Mitchell Gaynor (Chief Administration and Legal Officer and Secretary)
Mr. Gaynor’s current annual base salary is $480,000. In addition, Mr. Gaynor will be eligible to participate in the Company's FY20 Annual Incentive Plan with a bonus target of 75% as a percentage of base salary. On April 15, 2019, Mr. Gaynor was granted 31,633 performance-based restricted stock unit awards, 133,214 value creation restricted stock unit awards and 31,633 service-based restricted stock unit awards under the Company's equity incentive plan as part of his fiscal year 2020 compensation.
Annual Incentive Plan for Fiscal Year 2020 (“AIP”)

The AIP provides the Company’s executive officers with the opportunity to earn cash bonuses based upon the achievement of pre-established performance goals.
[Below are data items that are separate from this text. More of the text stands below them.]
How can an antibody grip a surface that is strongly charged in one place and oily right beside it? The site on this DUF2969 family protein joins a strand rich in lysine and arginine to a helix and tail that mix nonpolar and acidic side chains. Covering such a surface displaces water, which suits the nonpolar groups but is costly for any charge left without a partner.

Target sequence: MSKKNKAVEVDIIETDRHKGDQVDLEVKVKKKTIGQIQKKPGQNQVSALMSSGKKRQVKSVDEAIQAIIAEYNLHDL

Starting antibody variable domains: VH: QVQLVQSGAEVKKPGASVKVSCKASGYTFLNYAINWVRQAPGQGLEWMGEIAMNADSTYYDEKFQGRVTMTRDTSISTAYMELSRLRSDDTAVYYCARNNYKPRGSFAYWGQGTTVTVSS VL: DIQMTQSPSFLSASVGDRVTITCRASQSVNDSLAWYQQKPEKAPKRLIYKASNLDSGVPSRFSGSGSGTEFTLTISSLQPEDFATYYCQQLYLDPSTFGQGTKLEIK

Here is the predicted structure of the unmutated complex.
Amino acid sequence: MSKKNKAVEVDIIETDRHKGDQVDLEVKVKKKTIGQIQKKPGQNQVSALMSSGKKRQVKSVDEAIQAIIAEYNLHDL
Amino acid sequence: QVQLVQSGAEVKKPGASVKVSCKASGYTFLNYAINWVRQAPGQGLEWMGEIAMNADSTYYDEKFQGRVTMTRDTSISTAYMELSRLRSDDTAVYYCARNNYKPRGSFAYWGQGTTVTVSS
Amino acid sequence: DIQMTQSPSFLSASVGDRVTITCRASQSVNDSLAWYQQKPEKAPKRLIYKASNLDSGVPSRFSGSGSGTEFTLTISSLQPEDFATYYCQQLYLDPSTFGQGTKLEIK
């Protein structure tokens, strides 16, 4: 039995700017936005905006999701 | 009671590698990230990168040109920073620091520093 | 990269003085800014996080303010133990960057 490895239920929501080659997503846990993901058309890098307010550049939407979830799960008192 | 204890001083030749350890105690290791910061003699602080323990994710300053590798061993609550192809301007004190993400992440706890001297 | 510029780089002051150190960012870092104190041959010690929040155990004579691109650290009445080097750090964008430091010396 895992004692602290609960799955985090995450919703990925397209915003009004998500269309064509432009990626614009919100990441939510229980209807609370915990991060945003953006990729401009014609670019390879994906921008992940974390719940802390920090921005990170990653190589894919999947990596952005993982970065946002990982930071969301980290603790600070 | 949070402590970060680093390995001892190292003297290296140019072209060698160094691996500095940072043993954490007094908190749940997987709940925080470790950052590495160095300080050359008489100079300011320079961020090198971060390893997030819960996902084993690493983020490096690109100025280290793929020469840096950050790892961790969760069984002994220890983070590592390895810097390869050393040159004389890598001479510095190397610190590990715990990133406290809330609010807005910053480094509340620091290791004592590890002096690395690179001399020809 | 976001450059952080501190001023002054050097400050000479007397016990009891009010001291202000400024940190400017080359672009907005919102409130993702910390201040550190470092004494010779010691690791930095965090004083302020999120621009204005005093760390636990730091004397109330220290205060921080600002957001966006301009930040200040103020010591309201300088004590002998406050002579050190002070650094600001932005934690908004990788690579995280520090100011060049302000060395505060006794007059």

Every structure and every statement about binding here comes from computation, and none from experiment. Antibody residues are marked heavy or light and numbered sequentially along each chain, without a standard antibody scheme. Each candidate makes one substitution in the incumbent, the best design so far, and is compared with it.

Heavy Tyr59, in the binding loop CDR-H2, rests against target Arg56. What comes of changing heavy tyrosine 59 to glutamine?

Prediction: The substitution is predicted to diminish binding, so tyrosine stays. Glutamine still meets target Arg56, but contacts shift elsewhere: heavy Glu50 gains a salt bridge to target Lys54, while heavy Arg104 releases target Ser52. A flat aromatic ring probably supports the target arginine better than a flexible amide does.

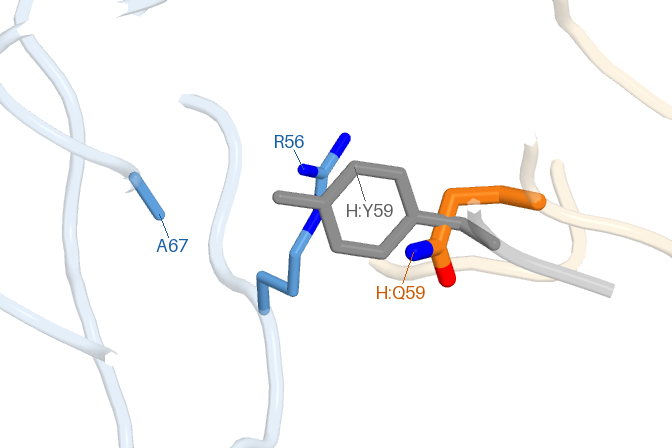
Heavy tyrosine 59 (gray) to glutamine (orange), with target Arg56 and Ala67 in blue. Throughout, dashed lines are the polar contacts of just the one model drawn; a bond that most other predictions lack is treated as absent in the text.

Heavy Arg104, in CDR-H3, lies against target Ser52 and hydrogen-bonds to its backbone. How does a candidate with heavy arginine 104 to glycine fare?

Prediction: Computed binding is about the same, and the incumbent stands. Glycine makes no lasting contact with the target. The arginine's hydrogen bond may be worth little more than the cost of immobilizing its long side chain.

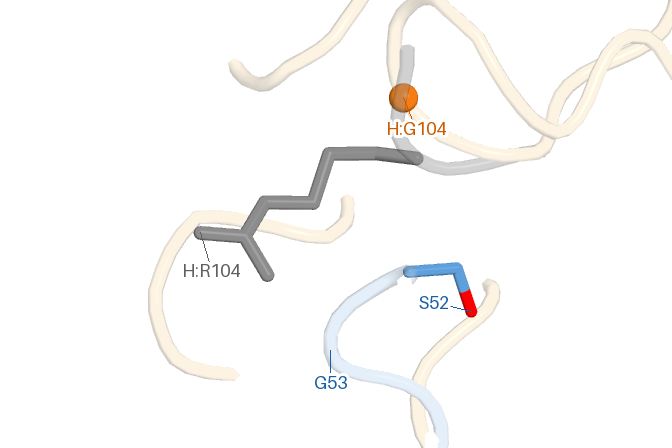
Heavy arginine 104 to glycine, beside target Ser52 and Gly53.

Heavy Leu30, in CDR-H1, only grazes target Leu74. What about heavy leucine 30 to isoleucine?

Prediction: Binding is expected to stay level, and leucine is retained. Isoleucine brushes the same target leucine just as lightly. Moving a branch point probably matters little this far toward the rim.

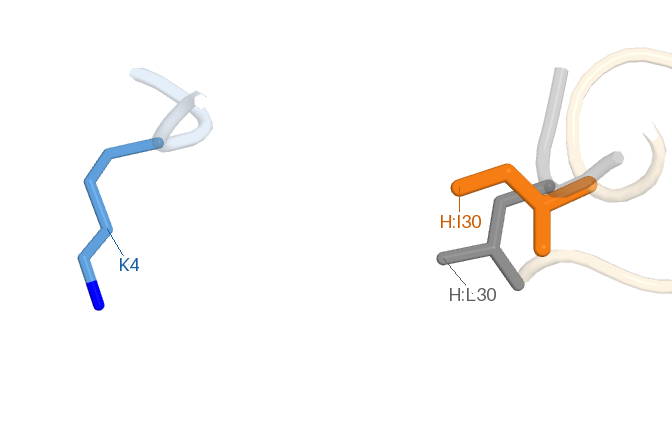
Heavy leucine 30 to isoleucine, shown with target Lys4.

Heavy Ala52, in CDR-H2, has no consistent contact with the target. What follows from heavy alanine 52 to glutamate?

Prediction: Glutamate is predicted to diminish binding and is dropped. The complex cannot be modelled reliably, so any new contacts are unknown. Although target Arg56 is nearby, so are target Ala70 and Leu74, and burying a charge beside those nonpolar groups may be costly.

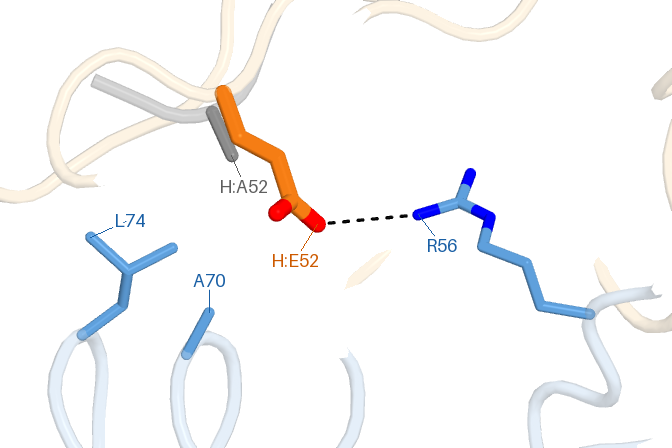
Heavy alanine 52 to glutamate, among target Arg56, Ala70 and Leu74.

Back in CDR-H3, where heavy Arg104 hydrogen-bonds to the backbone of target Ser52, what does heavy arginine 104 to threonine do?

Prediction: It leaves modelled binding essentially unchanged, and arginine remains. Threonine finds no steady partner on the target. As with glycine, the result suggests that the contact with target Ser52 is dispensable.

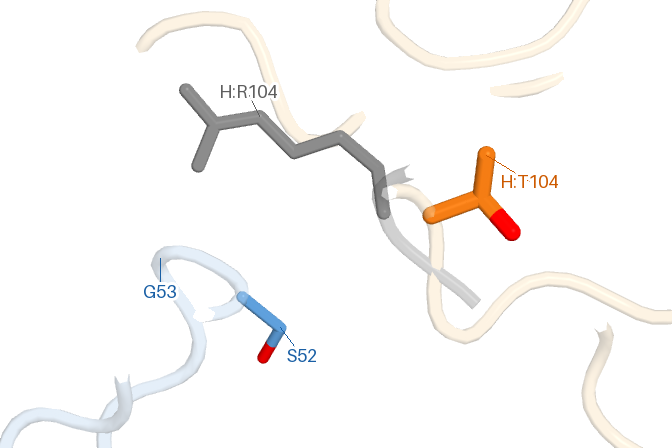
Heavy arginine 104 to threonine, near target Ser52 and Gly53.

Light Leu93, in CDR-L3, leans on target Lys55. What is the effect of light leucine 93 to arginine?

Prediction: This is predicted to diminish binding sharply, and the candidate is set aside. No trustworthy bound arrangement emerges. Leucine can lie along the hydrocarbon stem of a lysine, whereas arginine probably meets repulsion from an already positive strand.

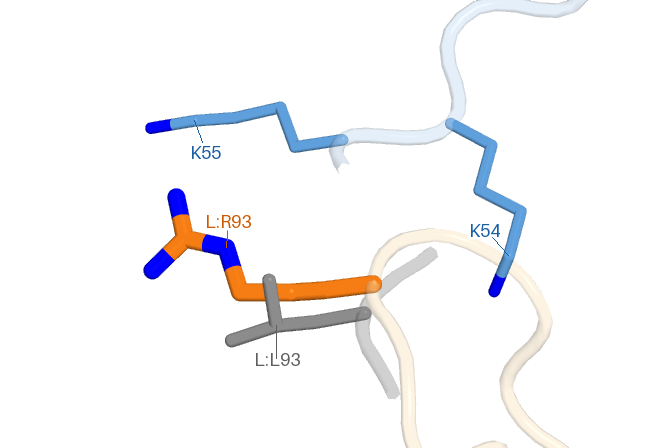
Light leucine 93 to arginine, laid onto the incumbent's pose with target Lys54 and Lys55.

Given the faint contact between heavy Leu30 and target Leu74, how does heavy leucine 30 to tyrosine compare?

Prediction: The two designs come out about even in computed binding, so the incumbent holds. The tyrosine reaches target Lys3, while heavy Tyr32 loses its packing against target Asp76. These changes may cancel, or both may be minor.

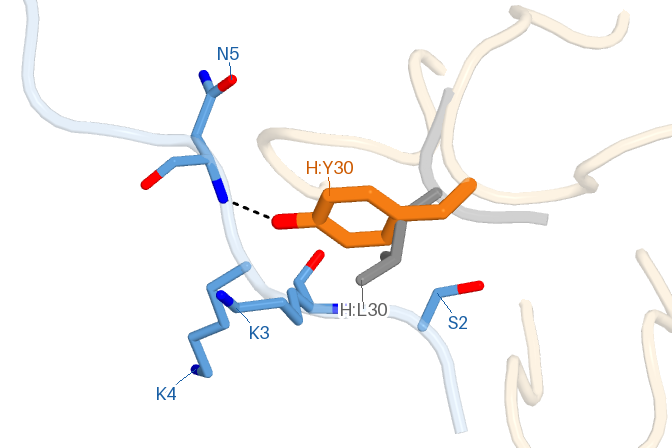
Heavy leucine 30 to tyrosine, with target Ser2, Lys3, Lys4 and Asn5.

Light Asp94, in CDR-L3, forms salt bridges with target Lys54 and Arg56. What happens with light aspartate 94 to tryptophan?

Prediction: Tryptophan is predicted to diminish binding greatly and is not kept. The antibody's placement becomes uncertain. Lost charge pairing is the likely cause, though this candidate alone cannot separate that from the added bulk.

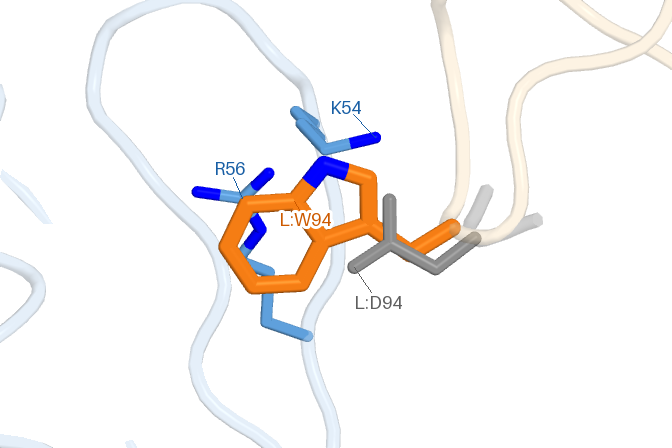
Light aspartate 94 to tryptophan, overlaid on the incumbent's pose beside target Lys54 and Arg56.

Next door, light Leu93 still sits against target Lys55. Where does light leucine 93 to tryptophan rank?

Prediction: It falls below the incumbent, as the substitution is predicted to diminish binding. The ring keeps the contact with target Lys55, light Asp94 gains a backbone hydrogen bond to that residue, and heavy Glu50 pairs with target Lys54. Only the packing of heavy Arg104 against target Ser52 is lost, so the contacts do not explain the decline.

Total bonus opportunities will be based on achievement of annual targets.  Bonus payouts may range between 0% and 200% of the target bonus opportunity.
Under the AIP, in order for an executive officer to be eligible to receive a cash bonus, the Company has to meet a threshold non-GAAP earnings-per-share goal. For these purposes, earnings-per-share (as well as the non-GAAP measures below) may be adjusted by the Executive Compensation Committee by excluding (in its sole discretion) among other items: M&A/divestiture expense, litigation expense, equity compensation expense, and restructuring costs. If the threshold performance goal is not met, no bonuses will be payable under the AIP. 
If the Company’s threshold performance goal is met, the AIP provides for potential payouts based on the following metrics: 
•    revenue (30%), 
•    non-GAAP gross margin (30%), and
•    non-GAAP operating income margin (40%).
If the Company fails to achieve the threshold level for any of the above Company performance goals, no payout is awarded for that goal.
Payouts for the Chief Executive Officer and Chief Financial Officer will be based solely on the above Company performance goals. Payouts for the other executive officers may be based 80% on Company performance goals and 20% on individual performance goals, provided that no overachievement on the 20% individual component will be permitted unless the Company achieves at least 100% of the Company’s performance goals. Nevertheless, in its discretion, the Executive Compensation Committee may reduce the individual component for any executive officer (and increase the component based on Company performance) if it determines doing so would be appropriate in the circumstances.
The Executive Compensation Committee determined that the combined application of all the metrics would make achievement difficult to meet at target and very difficult to meet at maximum payout.